How suavely, how gently his hands began to search her body, as if he were searching for the place where her sensations were gathered and did not know whether it was around her breasts, or under her breasts, along her hips or in the valley between the hips. He waited for her flesh to respond, perceiving by the slightest tremor that his hand had touched the place she wanted to be touched. Her dresses, sheets, nightgowns, the water of her bath, the wind, the heat, everything had conspired to sensitize her skin until this hand fulfilled the caresses they all had given her, adding warmth and the power to penetrate the secret places everywhere.
But as soon as Pierre leaned over too close to her face to take a kiss, then the image of John interfered. She closed her eyes, and Pierre felt her body also closing against him. So with wisdom, he pursued his caresses no further.
When they returned home that day, Martha was filled with a kind of drunkenness that made her behave recklessly. The house was so arranged that Pierre and Sylvia’s apartment was connected to Martha’s room, and hers in turn communicated with the bathroom used by John. When the children were younger all the doors were left open. Now Pierre’s wife preferred to lock her bedroom door, and the one between Martha and Pierre was also locked. On this day Martha took a bath. Lying quietly in the water she could hear John’s movements in his room. Her body was in a great fever from Pierre’s caresses, but she still desired John. She wanted to make one more attempt to awaken John’s desire, to force him into the open, so she would know whether or not there was any hope of his loving her.
Once bathed, she wrapped herself in a long white kimono, with her long thick black hair hanging loose. Instead of returning to her own room she entered John’s. He was startled by the sight of her. She explained her presence by saying, “I am terribly anxious, John, I need your advice. I’m leaving this house soon.”
“Leaving?”
“Yes,” said Martha. “It is time I leave. I must learn to become independent. I want to go to Paris.”
“But you are so needed here.”
“Needed?”
“You are my father’s companion,” he said bitterly.
Could it be that he was jealous? Martha waited breathlessly for him to say more. Then she added, “I should be meeting people and trying to get married. I cannot be a burden forever.”
“Married?”
Then he saw Martha as a woman for the first time. He had always considered her a child. What he saw was a voluptuous body, clearly outlined in the kimono, moist hair, a fevered face, a soft mouth. She waited. The expectancy in her was so intense that her hands fell to her sides, and the kimono opened and revealed her completely naked body.
Then John saw that she wanted him, that she was offering herself, but instead of being stirred, he recoiled. “Martha!

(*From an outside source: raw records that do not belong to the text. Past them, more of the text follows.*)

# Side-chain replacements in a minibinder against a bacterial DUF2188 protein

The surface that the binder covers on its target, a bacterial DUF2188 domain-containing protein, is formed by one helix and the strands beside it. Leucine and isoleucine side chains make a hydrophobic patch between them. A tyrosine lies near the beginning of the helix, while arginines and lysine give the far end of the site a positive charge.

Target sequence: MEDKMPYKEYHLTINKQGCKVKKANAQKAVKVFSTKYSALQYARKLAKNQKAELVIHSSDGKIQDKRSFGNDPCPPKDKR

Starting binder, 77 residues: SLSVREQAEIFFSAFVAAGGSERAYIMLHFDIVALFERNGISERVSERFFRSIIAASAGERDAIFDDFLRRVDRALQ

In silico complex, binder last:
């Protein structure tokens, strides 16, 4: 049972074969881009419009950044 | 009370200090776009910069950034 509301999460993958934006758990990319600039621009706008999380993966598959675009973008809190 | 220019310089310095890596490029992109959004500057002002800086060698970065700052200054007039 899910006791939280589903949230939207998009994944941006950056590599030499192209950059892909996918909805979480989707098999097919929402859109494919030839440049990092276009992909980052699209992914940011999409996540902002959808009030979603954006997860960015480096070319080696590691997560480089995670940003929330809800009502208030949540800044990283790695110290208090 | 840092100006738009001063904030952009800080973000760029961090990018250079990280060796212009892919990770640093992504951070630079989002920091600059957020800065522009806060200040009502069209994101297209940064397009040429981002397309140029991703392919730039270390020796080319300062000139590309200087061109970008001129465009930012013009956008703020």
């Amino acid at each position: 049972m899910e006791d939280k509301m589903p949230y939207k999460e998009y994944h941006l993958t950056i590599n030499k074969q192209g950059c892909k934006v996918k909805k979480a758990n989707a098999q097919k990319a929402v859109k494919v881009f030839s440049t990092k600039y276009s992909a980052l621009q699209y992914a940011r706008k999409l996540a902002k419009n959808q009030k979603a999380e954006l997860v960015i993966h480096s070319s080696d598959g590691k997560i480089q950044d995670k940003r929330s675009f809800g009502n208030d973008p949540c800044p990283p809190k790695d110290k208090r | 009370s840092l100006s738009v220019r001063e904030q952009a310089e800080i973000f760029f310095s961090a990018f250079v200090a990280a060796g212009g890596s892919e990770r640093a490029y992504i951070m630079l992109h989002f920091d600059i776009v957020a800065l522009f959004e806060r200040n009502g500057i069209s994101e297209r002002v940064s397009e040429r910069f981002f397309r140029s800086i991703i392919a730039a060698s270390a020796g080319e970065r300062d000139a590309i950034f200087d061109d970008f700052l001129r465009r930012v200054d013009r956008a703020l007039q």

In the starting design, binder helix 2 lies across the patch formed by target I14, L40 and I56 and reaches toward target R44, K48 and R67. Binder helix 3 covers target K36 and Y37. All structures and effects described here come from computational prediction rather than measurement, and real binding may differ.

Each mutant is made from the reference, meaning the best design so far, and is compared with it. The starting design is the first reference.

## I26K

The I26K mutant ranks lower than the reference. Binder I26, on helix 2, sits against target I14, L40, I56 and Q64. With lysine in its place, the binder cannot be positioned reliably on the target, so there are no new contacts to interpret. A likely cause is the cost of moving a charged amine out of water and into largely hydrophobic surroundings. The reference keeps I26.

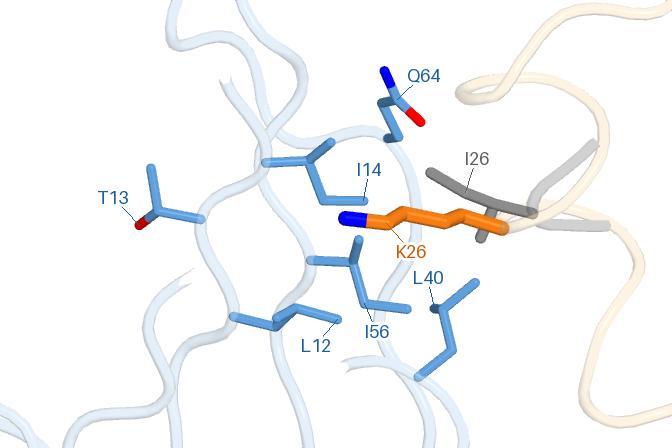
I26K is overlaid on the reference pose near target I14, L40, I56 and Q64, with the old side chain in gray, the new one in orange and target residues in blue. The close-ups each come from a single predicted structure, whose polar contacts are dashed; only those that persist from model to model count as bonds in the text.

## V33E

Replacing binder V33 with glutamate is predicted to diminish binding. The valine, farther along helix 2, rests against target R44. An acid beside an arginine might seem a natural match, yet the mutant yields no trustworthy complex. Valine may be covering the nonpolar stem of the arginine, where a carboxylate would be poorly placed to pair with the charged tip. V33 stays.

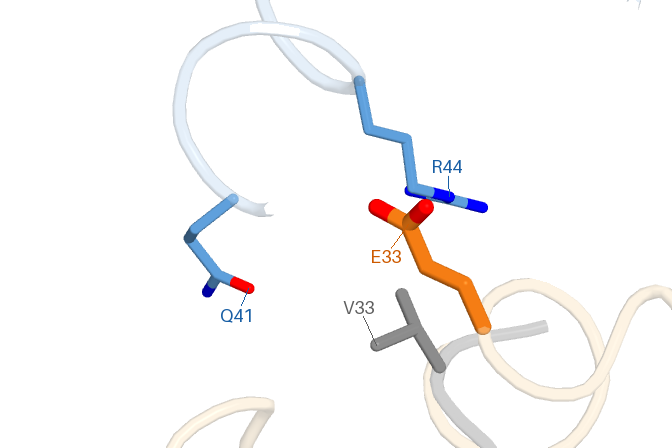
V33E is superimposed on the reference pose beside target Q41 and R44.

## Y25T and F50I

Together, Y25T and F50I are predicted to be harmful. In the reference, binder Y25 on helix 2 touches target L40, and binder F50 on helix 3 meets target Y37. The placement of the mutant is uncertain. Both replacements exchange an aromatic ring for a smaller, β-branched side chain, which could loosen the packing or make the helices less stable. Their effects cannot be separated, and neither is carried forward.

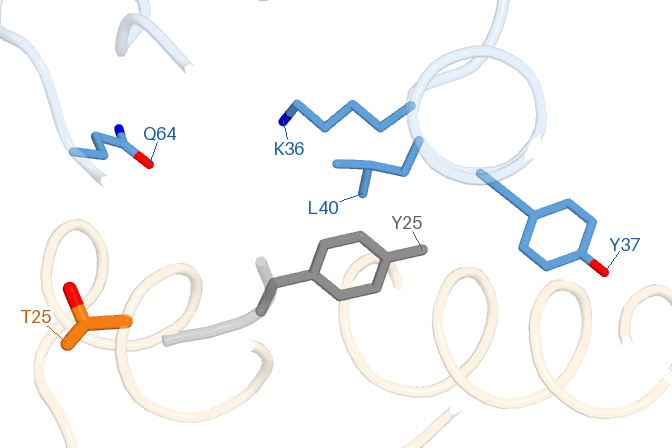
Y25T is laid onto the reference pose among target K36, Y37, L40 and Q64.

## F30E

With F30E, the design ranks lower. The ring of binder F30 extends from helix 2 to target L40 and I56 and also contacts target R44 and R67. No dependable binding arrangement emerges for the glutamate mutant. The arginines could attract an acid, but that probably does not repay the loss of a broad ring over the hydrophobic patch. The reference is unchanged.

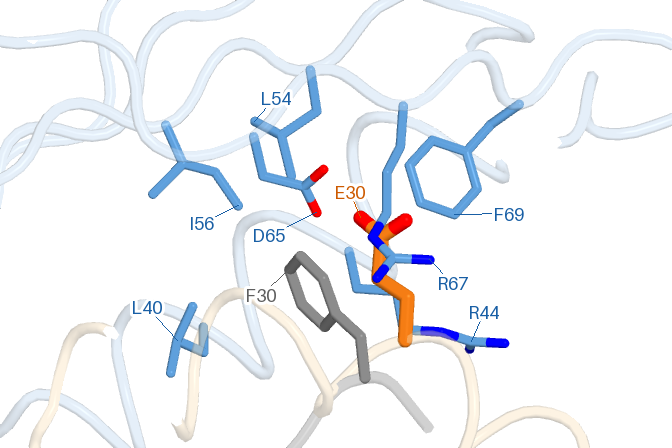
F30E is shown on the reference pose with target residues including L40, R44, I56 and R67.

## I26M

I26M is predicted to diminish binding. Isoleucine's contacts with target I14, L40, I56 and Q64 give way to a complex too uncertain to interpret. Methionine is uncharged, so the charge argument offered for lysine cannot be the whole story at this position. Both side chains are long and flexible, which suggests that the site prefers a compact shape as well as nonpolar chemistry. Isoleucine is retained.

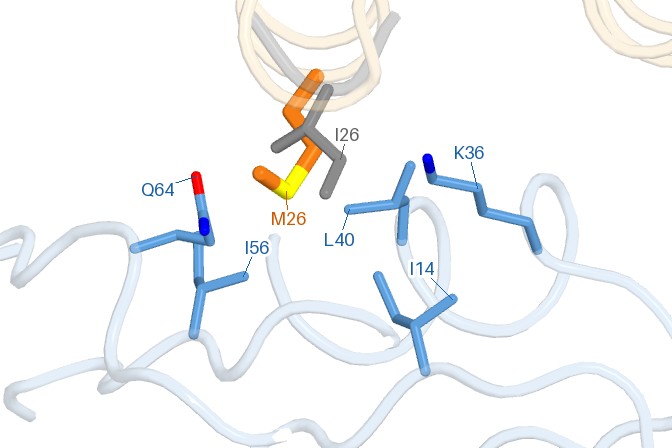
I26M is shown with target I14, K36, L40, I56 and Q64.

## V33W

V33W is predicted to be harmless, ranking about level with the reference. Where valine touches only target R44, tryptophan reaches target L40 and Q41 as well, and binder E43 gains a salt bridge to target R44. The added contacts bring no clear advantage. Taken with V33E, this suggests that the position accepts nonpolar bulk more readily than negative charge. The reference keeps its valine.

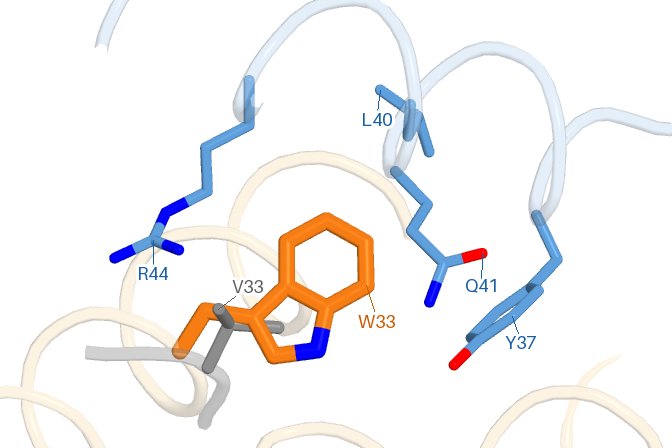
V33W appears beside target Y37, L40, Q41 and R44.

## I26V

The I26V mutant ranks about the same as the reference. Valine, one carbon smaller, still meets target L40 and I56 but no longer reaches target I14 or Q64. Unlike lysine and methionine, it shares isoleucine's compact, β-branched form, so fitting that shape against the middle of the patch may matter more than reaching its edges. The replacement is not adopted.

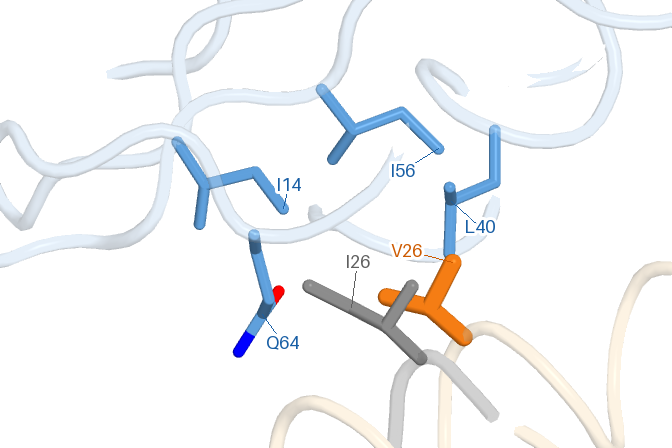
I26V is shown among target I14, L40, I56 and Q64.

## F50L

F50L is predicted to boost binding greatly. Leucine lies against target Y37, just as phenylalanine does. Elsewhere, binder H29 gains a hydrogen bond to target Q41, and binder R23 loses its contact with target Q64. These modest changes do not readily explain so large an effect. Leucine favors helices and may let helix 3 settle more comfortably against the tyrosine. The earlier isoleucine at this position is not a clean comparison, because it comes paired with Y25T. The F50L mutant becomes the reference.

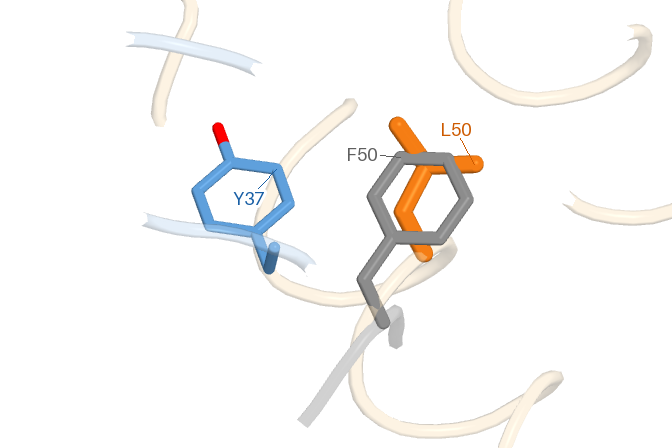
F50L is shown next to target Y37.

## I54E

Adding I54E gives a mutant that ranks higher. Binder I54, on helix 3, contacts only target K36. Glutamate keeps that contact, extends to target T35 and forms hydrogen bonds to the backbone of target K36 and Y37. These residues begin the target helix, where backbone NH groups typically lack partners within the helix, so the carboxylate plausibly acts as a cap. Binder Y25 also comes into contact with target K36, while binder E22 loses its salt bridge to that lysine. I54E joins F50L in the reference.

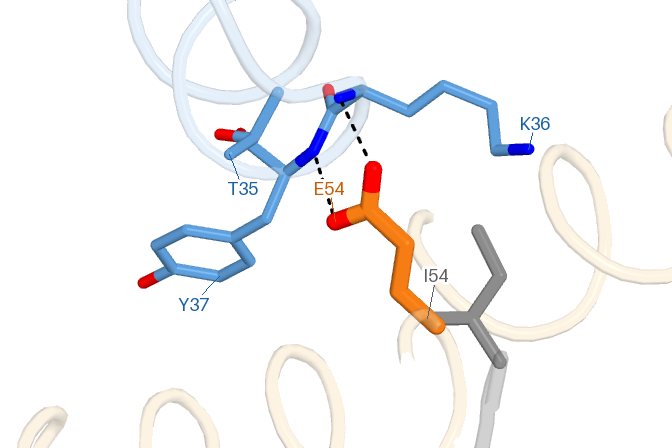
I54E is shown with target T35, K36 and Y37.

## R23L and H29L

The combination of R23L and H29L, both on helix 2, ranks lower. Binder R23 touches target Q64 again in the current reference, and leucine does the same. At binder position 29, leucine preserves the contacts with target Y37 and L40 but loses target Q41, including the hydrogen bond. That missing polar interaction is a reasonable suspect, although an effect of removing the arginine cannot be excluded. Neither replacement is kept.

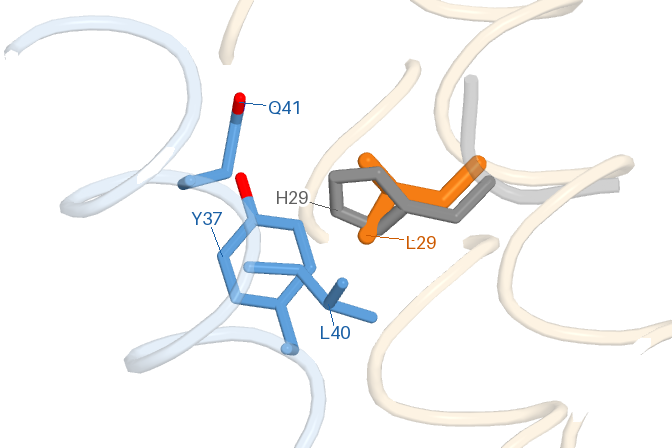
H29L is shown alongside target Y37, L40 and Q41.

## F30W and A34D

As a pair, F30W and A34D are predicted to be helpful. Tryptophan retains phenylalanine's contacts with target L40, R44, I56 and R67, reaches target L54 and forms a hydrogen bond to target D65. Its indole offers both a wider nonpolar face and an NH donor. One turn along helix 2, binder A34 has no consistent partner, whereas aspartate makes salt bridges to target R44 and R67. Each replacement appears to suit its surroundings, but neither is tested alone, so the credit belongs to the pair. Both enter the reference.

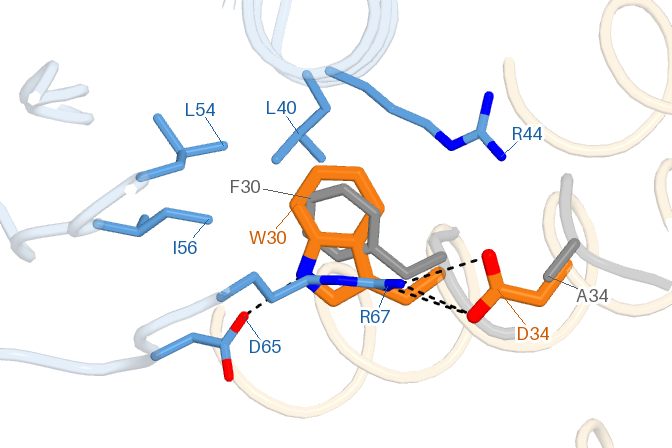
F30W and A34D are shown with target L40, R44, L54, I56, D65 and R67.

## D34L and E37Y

Oh, Martha!” he said, “what an animal you are, you are truly the daughter of a whore. Yes, in the orphanage everybody said it, that you were the daughter of a whore.”
Martha’s blood rushed to her face. “And you,” she said, “you are impotent, a monk, you’re like a woman, you’re not a man. Your father is a man.”
And she rushed out of his room.
Now the image of John ceased to torment her. She wanted to efface it from her body and her blood. It was she who waited that night for everyone to fall asleep so she could unlock the door to Pierre’s room, and it was she who came to his bed, silently offering her now cool and abandoned body to him.